Start of Task input
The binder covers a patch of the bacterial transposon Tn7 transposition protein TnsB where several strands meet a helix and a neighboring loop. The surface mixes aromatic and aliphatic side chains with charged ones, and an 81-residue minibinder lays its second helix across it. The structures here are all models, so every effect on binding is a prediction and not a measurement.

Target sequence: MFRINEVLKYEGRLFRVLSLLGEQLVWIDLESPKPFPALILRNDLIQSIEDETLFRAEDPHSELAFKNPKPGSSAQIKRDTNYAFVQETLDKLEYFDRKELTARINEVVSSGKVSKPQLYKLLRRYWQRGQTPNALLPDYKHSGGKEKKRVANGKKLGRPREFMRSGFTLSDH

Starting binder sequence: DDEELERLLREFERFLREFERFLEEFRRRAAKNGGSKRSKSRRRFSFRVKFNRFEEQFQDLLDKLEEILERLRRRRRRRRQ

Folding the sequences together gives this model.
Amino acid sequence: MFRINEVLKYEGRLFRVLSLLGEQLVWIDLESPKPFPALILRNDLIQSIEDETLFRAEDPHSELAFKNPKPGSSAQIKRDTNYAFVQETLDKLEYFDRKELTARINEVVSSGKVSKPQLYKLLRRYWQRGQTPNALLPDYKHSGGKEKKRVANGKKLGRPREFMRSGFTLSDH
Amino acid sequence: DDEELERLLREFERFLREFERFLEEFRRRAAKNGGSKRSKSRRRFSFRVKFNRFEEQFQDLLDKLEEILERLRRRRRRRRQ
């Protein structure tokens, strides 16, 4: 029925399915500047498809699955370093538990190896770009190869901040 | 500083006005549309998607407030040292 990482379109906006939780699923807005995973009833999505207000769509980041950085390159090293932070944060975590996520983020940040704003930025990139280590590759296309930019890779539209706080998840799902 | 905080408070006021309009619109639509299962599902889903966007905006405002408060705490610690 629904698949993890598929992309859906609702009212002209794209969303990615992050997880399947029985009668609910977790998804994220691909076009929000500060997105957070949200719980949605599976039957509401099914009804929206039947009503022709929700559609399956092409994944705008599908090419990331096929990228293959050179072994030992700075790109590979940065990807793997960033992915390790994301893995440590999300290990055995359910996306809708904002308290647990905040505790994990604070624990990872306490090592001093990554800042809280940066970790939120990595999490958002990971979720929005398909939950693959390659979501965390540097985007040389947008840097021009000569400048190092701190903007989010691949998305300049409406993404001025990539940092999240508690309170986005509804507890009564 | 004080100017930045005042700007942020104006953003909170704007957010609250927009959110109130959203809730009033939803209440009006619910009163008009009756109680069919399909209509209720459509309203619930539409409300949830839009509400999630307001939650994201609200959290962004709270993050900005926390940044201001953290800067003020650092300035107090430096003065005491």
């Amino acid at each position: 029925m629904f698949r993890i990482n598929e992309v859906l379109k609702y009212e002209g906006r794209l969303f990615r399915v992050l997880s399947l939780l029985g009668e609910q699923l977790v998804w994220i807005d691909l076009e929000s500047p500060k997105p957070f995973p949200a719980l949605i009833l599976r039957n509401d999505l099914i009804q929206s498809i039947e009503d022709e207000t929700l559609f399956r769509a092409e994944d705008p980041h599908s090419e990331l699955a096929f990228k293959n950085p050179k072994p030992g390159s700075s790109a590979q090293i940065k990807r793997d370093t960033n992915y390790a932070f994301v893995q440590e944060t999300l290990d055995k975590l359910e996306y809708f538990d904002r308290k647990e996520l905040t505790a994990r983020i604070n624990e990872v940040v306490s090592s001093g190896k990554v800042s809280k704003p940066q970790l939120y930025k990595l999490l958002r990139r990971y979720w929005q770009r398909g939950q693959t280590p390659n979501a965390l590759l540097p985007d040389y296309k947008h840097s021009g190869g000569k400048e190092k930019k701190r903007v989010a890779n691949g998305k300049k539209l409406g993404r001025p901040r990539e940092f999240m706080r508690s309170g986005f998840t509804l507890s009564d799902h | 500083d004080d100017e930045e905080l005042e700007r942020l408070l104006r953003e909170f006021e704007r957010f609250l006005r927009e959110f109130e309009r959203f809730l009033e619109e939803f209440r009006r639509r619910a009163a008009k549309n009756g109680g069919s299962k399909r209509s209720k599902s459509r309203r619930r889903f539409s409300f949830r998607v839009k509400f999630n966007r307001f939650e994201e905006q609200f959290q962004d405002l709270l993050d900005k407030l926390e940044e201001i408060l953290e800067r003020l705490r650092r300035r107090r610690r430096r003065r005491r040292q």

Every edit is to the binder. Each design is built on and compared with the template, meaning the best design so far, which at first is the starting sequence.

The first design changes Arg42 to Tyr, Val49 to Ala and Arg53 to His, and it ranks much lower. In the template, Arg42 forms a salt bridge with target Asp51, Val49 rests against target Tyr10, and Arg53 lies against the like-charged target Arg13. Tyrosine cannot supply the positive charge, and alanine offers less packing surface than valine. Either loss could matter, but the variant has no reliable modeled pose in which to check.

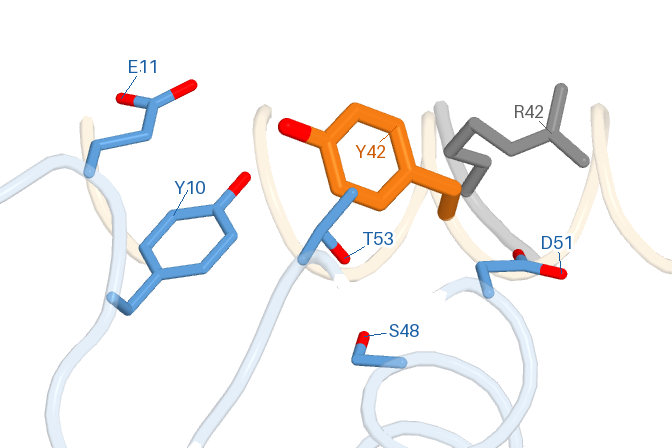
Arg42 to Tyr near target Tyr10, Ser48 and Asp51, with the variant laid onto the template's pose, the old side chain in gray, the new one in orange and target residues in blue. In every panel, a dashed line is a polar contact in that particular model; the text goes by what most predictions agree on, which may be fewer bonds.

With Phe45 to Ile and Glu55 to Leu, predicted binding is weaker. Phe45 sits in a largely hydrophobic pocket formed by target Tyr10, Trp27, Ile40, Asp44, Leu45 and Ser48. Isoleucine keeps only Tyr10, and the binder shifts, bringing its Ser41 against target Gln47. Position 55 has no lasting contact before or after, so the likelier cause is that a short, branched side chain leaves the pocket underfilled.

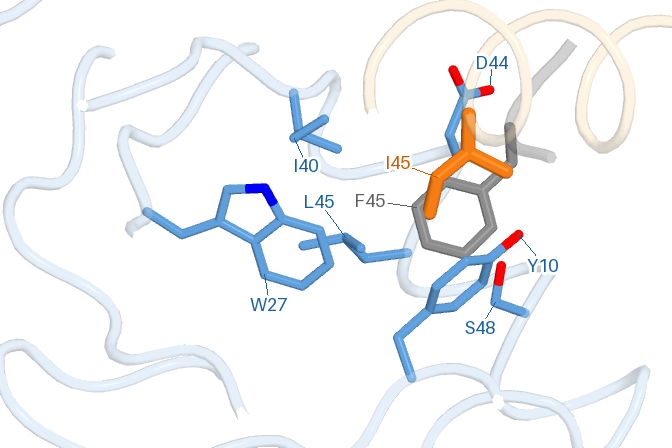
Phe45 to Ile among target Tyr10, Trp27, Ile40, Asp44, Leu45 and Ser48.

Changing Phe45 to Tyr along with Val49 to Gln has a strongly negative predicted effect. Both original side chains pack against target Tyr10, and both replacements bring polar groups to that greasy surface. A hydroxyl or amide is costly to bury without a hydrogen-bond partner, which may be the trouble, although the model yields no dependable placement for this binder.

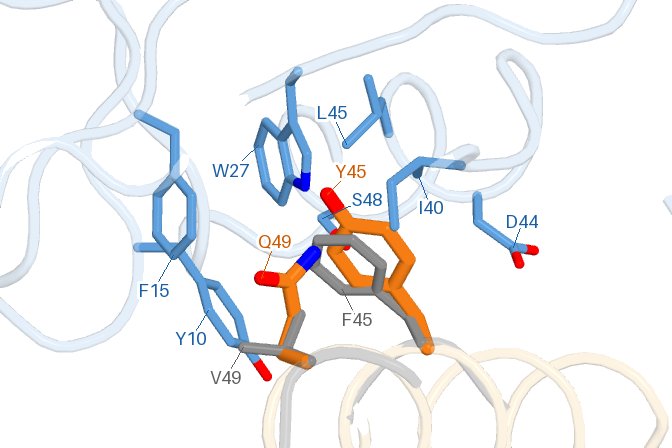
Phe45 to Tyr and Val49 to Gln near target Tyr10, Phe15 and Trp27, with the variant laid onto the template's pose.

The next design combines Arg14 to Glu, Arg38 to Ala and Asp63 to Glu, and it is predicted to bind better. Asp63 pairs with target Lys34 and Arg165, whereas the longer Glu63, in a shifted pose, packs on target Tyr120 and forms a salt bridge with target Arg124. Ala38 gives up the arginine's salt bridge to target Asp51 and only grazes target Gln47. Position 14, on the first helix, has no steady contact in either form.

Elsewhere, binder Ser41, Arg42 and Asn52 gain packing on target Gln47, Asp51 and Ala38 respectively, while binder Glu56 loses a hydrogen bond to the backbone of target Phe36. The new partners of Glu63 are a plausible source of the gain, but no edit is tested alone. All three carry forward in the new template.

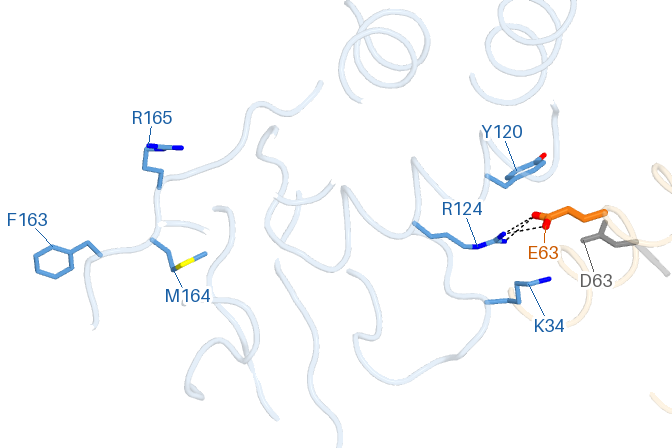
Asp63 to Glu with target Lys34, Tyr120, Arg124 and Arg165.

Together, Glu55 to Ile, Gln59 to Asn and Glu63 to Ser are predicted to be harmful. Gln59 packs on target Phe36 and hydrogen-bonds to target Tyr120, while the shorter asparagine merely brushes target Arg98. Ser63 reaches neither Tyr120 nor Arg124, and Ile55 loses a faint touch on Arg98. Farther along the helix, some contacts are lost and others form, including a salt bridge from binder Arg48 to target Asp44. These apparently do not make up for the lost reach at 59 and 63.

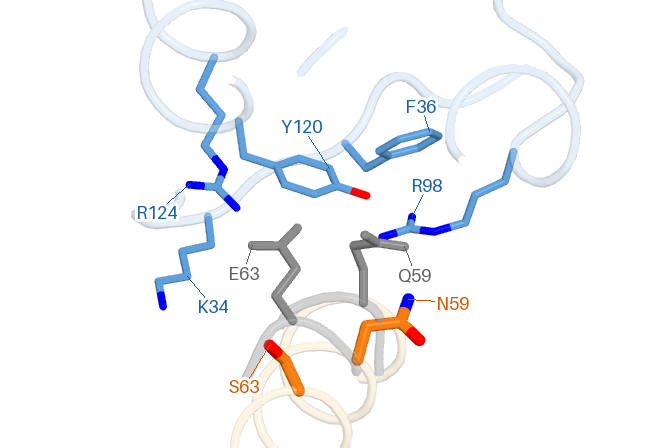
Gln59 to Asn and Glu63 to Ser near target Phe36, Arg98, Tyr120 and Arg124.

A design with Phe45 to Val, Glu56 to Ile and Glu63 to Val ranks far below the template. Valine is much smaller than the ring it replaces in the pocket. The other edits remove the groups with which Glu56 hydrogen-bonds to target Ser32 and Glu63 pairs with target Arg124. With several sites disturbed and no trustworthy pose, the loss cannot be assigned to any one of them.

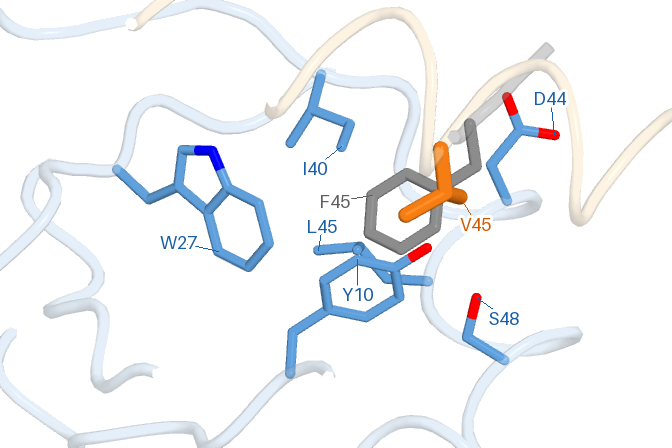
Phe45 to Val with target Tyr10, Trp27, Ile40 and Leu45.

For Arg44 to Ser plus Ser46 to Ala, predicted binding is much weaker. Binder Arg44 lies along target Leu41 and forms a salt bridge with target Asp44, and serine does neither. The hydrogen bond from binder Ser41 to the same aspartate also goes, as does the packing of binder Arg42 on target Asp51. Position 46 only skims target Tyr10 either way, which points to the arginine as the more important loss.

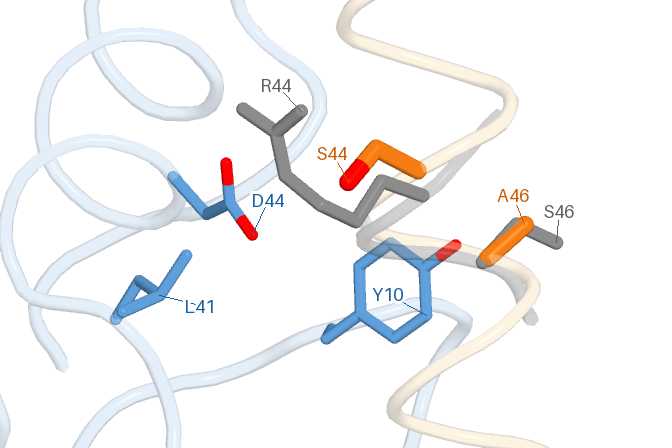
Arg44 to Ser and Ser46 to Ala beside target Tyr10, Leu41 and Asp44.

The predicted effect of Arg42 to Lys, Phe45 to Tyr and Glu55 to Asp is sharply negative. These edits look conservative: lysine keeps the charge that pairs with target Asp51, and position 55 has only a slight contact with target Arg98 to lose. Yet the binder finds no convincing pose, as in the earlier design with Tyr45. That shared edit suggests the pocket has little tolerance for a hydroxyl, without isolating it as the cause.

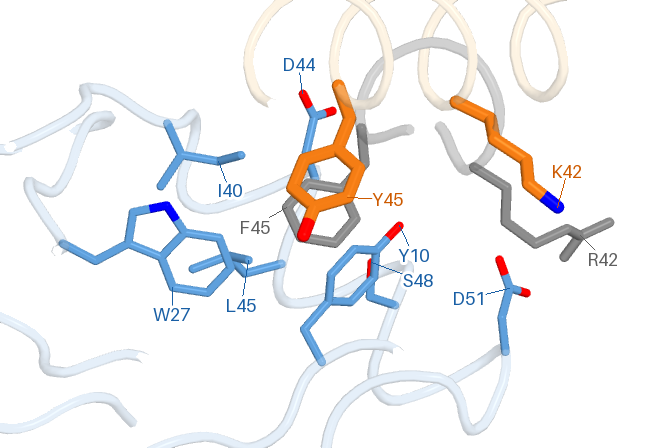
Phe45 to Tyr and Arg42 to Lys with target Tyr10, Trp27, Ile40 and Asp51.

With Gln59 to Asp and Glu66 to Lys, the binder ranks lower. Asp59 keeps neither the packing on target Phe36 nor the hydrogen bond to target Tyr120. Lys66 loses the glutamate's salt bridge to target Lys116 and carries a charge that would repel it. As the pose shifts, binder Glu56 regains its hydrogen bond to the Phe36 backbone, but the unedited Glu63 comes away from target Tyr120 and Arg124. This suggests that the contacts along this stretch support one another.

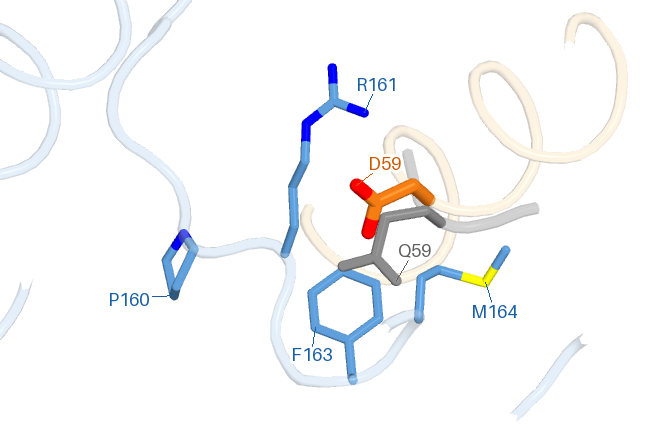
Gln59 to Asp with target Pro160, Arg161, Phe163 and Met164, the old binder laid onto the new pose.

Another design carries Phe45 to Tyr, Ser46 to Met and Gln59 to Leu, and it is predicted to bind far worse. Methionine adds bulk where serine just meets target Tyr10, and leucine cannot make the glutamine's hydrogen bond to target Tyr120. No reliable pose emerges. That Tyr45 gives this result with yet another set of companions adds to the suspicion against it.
End of Task input
Start of Task input
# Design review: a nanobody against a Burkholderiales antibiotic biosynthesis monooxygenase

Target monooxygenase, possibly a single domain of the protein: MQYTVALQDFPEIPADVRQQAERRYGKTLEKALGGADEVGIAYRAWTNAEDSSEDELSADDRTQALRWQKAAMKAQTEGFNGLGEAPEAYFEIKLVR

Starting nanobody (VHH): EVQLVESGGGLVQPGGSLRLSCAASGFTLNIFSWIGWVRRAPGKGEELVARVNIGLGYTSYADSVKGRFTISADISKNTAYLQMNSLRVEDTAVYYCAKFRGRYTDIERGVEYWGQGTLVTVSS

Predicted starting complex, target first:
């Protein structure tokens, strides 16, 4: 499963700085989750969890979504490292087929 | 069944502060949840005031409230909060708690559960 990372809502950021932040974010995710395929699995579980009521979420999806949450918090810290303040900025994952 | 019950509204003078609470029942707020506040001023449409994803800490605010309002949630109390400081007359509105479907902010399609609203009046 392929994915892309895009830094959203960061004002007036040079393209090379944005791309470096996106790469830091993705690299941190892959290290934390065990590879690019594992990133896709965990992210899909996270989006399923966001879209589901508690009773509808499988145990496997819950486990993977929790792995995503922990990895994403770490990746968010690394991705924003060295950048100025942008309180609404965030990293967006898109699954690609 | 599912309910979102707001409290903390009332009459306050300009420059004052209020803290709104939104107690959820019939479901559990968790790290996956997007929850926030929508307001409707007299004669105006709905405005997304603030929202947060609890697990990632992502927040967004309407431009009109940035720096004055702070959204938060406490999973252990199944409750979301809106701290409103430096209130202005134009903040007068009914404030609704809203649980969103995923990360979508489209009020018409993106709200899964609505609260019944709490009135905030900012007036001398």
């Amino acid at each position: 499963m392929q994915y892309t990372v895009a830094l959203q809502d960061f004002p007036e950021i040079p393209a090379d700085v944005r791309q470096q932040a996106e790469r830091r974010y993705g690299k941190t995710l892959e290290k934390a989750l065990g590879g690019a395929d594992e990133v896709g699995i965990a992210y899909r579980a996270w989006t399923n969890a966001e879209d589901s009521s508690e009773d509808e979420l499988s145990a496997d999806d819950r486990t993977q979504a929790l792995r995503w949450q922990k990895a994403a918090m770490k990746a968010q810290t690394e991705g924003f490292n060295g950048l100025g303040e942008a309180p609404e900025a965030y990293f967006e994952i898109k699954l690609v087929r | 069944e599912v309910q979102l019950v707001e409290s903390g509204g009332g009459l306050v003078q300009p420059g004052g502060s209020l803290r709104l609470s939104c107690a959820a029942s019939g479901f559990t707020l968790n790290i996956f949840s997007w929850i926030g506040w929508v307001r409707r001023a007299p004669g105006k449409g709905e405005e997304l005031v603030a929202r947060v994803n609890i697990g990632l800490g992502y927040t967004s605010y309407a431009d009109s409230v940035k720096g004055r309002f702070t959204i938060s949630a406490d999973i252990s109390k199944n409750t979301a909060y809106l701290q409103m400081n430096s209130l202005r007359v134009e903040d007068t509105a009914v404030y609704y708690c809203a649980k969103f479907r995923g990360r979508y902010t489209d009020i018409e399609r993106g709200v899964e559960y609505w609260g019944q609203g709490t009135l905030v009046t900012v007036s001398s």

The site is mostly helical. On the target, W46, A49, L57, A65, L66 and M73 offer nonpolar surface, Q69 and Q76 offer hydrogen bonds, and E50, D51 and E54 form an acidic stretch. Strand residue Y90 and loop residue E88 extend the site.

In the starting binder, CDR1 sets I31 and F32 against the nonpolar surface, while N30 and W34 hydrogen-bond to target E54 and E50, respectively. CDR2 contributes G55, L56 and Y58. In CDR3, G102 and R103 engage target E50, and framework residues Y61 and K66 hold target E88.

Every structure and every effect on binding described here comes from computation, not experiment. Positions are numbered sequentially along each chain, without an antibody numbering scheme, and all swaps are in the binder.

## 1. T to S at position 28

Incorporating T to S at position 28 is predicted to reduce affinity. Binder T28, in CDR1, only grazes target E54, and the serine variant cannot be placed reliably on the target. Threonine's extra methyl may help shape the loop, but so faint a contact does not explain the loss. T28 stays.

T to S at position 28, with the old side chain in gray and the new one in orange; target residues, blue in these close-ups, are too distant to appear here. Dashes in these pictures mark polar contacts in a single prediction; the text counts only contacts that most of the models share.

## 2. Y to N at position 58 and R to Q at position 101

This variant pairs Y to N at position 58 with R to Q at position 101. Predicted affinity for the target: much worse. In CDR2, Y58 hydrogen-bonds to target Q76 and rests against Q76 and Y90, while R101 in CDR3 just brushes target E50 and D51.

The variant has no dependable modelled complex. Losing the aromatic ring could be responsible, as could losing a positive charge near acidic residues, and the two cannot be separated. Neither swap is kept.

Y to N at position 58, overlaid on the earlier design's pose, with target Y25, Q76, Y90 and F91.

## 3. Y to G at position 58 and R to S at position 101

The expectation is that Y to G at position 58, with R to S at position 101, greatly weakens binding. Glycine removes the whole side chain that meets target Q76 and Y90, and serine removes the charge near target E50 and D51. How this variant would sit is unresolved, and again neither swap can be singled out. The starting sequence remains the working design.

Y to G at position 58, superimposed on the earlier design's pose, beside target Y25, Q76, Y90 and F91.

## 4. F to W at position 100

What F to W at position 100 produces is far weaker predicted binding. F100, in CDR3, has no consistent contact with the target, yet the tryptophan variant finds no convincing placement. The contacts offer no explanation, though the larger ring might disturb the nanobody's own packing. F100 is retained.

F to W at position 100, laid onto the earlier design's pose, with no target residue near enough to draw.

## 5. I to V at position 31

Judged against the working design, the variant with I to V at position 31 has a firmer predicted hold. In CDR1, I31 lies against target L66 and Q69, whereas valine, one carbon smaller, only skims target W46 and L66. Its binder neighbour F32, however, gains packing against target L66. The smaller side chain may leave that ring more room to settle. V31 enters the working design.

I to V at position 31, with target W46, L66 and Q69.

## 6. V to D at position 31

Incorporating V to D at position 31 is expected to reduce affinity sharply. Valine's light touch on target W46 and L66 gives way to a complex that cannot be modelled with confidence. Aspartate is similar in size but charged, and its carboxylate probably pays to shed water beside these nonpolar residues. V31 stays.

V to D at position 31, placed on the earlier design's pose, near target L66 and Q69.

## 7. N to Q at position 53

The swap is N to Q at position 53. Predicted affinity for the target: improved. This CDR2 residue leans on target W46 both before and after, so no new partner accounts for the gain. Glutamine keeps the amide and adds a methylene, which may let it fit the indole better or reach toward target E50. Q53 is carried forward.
End of Task input
Goal of the exercise
Return only the part of the records above that opens with the line containing "This variant pairs" and closes with the line containing "## 3. Y to G", ends included.

Solution to the problem
This variant pairs Y to N at position 58 with R to Q at position 101. Predicted affinity for the target: much worse. In CDR2, Y58 hydrogen-bonds to target Q76 and rests against Q76 and Y90, while R101 in CDR3 just brushes target E50 and D51.

The variant has no dependable modelled complex. Losing the aromatic ring could be responsible, as could losing a positive charge near acidic residues, and the two cannot be separated. Neither swap is kept.

Y to N at position 58, overlaid on the earlier design's pose, with target Y25, Q76, Y90 and F91.

## 3. Y to G at position 58 and R to S at position 101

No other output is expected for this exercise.